EP300 as a Molecular Integrator of Fibrotic Transcriptional Programs

Fibrosis is a condition characterized by the excessive accumulation of extracellular matrix proteins in tissues, leading to organ dysfunction and failure. Recent studies have identified EP300, a histone acetyltransferase, as a crucial regulator of the epigenetic changes that contribute to fibrosis. In fact, EP300-mediated acetylation of histones alters global chromatin structure and gene expression, promoting the development and progression of fibrosis. Here, we review the role of EP300-mediated epigenetic regulation in multi-organ fibrosis and its potential as a therapeutic target. We discuss the preclinical evidence that suggests that EP300 inhibition can attenuate fibrosis-related molecular processes, including extracellular matrix deposition, inflammation, and epithelial-to-mesenchymal transition.
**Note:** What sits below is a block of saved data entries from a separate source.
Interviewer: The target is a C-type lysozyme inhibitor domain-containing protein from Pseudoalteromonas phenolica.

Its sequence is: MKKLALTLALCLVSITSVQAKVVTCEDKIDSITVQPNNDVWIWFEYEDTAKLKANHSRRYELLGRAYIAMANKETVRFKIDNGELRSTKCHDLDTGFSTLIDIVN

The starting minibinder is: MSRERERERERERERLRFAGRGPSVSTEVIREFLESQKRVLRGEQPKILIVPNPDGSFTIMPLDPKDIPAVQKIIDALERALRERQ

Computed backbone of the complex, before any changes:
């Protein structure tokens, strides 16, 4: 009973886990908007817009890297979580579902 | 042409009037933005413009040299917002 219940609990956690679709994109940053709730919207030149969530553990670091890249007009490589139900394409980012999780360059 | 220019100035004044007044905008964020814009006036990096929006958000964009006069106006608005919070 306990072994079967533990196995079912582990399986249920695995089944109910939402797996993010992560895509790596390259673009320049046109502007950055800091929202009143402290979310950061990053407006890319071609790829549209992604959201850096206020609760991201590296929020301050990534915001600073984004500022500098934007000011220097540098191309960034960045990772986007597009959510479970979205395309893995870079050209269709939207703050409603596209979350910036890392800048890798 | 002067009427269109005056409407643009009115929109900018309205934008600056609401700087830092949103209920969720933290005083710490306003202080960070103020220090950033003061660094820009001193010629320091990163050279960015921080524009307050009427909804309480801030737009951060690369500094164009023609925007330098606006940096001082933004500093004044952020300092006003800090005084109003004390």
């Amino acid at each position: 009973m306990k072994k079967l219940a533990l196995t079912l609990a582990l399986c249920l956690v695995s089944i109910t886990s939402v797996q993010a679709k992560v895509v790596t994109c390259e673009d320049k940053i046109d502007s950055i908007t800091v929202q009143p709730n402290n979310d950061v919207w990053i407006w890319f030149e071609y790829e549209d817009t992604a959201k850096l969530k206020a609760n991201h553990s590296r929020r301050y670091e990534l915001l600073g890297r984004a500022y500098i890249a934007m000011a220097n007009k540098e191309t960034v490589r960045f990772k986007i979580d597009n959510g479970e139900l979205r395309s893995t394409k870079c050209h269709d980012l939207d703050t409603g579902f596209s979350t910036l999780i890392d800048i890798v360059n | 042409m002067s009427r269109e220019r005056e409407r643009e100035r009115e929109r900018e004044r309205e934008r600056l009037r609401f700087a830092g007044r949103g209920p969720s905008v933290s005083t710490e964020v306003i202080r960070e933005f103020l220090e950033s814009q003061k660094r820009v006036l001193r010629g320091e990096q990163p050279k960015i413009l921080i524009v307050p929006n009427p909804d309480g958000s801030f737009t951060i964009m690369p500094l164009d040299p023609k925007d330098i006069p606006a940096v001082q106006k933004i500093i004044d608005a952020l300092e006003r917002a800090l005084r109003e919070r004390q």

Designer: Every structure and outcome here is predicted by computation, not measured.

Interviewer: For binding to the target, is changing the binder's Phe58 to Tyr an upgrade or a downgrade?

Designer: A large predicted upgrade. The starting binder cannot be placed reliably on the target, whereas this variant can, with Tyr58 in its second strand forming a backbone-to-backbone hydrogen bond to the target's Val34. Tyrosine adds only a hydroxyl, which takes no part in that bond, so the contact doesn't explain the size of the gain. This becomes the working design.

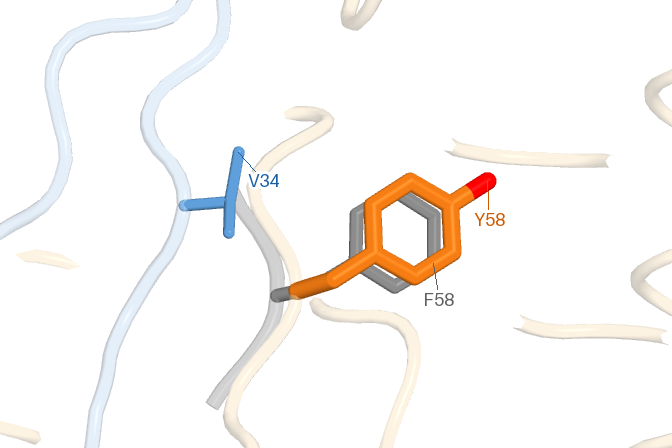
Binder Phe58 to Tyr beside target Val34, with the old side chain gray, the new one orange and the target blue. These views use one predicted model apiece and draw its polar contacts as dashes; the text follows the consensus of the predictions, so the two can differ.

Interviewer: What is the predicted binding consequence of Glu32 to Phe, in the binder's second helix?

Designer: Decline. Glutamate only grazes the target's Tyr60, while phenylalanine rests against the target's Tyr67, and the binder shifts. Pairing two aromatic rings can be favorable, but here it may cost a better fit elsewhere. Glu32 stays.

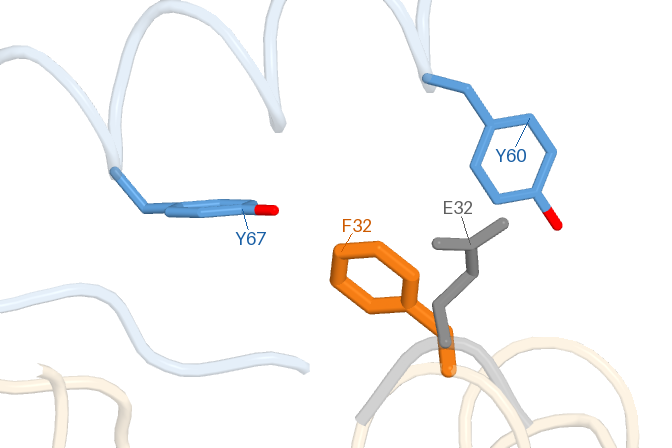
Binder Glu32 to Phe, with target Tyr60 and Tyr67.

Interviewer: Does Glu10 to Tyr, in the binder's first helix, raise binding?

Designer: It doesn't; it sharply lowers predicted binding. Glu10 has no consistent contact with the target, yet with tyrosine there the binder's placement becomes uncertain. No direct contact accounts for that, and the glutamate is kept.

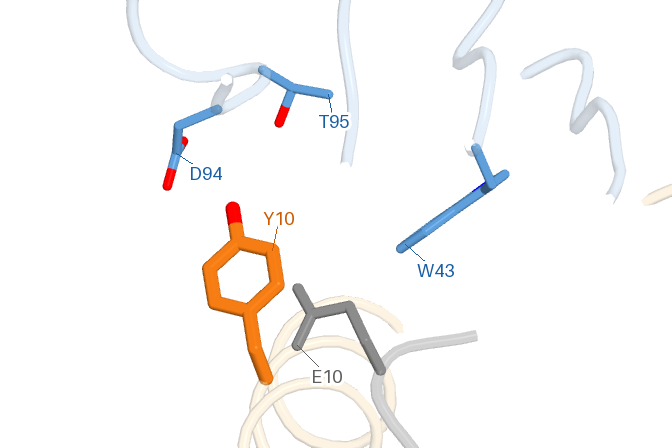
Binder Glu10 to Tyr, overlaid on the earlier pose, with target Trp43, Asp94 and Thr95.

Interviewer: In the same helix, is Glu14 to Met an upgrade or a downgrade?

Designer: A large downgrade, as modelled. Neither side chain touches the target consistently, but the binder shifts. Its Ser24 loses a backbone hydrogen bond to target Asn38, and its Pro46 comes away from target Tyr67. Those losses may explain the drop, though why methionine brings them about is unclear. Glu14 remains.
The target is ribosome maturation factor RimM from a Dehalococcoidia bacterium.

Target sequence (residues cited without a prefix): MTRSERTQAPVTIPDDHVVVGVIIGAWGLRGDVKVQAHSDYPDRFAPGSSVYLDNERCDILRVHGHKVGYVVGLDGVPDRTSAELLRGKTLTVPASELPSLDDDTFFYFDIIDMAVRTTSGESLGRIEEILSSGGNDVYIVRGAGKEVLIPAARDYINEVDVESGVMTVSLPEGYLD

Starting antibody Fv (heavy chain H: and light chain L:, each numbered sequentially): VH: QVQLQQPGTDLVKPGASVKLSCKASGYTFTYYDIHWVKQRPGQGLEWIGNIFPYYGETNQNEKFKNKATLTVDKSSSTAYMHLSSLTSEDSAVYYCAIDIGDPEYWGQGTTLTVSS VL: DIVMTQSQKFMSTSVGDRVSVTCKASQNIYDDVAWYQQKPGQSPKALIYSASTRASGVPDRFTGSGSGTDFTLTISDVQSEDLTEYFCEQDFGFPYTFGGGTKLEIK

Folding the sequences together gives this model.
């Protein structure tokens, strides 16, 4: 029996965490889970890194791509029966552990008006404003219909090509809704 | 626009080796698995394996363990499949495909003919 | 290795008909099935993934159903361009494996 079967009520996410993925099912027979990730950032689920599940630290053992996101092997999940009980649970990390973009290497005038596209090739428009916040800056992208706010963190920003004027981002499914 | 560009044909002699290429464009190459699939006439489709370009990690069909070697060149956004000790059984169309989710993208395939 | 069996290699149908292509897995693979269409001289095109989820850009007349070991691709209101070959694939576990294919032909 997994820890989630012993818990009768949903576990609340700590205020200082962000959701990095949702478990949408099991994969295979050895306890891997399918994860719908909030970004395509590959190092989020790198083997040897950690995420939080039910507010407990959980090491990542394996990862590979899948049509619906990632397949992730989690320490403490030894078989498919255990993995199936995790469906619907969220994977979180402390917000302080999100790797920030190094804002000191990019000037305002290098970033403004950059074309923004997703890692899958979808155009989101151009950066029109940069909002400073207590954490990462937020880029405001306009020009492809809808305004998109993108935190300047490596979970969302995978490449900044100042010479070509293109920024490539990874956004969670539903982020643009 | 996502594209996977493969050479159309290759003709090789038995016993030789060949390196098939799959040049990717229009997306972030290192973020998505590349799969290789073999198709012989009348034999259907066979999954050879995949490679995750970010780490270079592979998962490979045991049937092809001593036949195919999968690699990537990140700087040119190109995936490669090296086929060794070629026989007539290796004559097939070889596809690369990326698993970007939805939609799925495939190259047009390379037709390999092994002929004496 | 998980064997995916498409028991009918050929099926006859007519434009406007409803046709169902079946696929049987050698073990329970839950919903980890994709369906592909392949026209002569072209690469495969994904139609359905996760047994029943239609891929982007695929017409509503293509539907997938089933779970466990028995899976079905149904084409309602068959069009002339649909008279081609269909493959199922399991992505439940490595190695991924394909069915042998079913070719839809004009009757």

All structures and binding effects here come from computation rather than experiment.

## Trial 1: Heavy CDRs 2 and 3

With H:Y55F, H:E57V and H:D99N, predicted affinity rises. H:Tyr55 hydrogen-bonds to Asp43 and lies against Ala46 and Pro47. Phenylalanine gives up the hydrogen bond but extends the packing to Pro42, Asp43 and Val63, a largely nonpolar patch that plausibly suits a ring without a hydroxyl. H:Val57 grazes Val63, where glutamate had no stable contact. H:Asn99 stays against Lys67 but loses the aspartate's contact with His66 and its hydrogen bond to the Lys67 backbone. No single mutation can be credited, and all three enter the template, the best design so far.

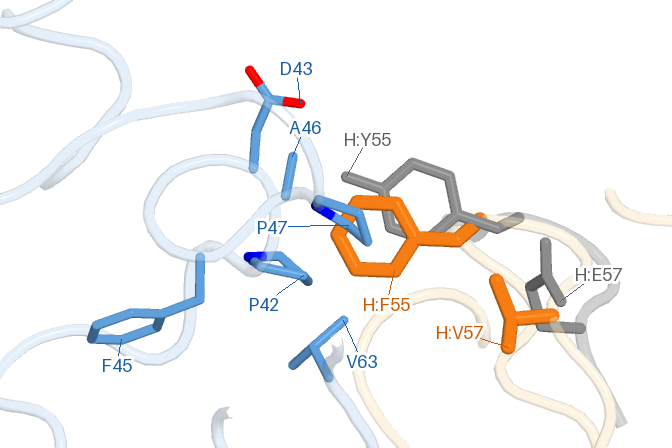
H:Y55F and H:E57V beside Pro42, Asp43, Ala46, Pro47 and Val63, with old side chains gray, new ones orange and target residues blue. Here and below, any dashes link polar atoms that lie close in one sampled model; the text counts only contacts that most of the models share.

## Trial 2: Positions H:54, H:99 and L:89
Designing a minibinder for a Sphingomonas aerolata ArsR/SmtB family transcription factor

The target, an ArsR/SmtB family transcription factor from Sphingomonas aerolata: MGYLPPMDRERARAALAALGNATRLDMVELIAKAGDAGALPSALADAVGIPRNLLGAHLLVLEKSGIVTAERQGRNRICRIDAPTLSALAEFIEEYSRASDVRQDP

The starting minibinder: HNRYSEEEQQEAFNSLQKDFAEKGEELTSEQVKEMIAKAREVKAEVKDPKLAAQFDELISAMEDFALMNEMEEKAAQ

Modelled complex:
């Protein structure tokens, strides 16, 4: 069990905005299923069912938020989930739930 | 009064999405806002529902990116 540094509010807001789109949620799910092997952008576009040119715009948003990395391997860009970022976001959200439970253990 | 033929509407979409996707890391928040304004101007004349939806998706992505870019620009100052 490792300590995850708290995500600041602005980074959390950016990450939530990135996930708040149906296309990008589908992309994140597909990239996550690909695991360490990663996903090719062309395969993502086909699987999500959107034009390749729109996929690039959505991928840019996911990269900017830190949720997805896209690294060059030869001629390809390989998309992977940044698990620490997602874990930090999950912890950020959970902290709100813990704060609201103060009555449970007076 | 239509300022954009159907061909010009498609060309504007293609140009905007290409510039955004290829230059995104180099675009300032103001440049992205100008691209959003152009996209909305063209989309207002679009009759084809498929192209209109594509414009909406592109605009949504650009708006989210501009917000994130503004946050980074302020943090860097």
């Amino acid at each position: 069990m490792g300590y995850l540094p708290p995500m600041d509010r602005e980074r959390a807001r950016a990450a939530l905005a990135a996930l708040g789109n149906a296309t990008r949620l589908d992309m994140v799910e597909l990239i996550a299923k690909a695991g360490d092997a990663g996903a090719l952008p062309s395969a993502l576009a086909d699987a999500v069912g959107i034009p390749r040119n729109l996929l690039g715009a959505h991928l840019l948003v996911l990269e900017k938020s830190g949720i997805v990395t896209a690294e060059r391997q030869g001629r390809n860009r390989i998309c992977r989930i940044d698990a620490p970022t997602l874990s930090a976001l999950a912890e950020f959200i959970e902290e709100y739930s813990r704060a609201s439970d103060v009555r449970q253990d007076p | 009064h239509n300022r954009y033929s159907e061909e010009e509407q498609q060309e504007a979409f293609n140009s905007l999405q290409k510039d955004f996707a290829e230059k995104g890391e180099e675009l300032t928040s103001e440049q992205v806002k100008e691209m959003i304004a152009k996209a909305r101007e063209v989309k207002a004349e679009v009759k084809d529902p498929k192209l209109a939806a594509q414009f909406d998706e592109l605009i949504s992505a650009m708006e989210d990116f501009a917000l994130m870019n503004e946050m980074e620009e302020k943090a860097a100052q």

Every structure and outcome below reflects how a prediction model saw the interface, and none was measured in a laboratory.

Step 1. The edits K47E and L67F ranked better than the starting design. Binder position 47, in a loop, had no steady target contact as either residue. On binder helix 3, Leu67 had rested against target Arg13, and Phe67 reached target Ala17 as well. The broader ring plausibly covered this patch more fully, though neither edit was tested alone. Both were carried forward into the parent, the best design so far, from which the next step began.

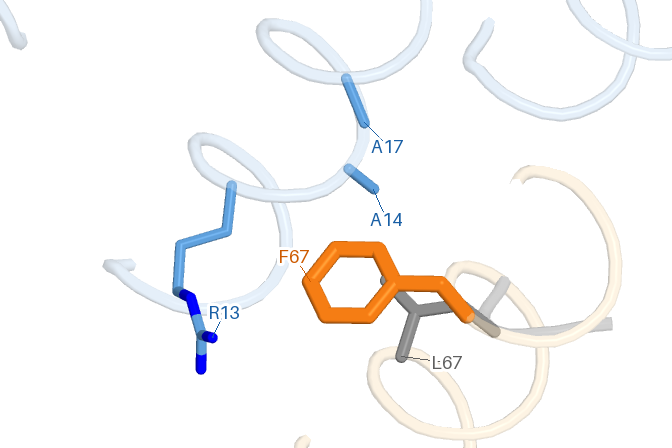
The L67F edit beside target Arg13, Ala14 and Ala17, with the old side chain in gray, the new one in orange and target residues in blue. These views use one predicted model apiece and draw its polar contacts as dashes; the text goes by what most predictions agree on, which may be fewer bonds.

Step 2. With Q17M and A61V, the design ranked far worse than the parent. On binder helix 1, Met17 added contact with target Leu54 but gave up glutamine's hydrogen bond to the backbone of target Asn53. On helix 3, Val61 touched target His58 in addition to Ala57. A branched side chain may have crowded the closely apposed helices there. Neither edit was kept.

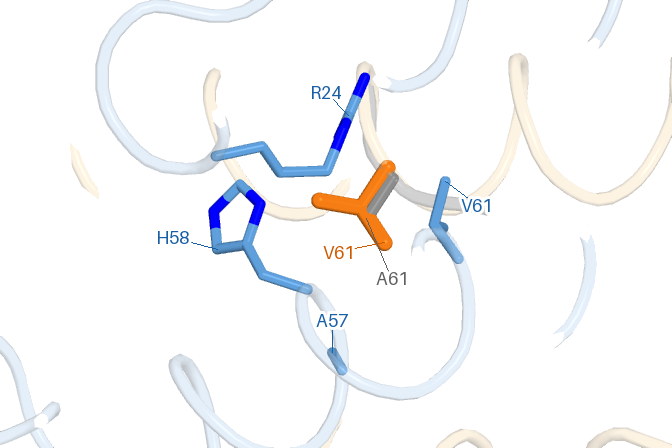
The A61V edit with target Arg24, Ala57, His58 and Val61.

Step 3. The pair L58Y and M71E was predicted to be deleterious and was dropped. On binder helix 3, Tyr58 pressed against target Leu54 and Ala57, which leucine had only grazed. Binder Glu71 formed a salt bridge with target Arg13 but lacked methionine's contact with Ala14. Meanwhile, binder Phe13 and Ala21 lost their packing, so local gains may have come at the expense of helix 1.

We also highlight the contributions of small molecule inhibitors and gene therapy approaches targeting EP300 as novel therapies against fibrosis.

Automated summary

Fibrosis is a pathological condition characterized by excessive deposition of extracellular matrix proteins in tissues, leading to organ dysfunction and failure. Recent studies have highlighted the role of the histone acetyltransferase EP300 in mediating epigenetic changes associated with fibrosis. EP300-mediated histone acetylation alters chromatin structure and gene expression, promoting fibrosis development and progression. This review discusses the involvement of EP300 in multi-organ fibrosis and its potential as a therapeutic target, including the use of small molecule inhibitors and gene therapy approaches.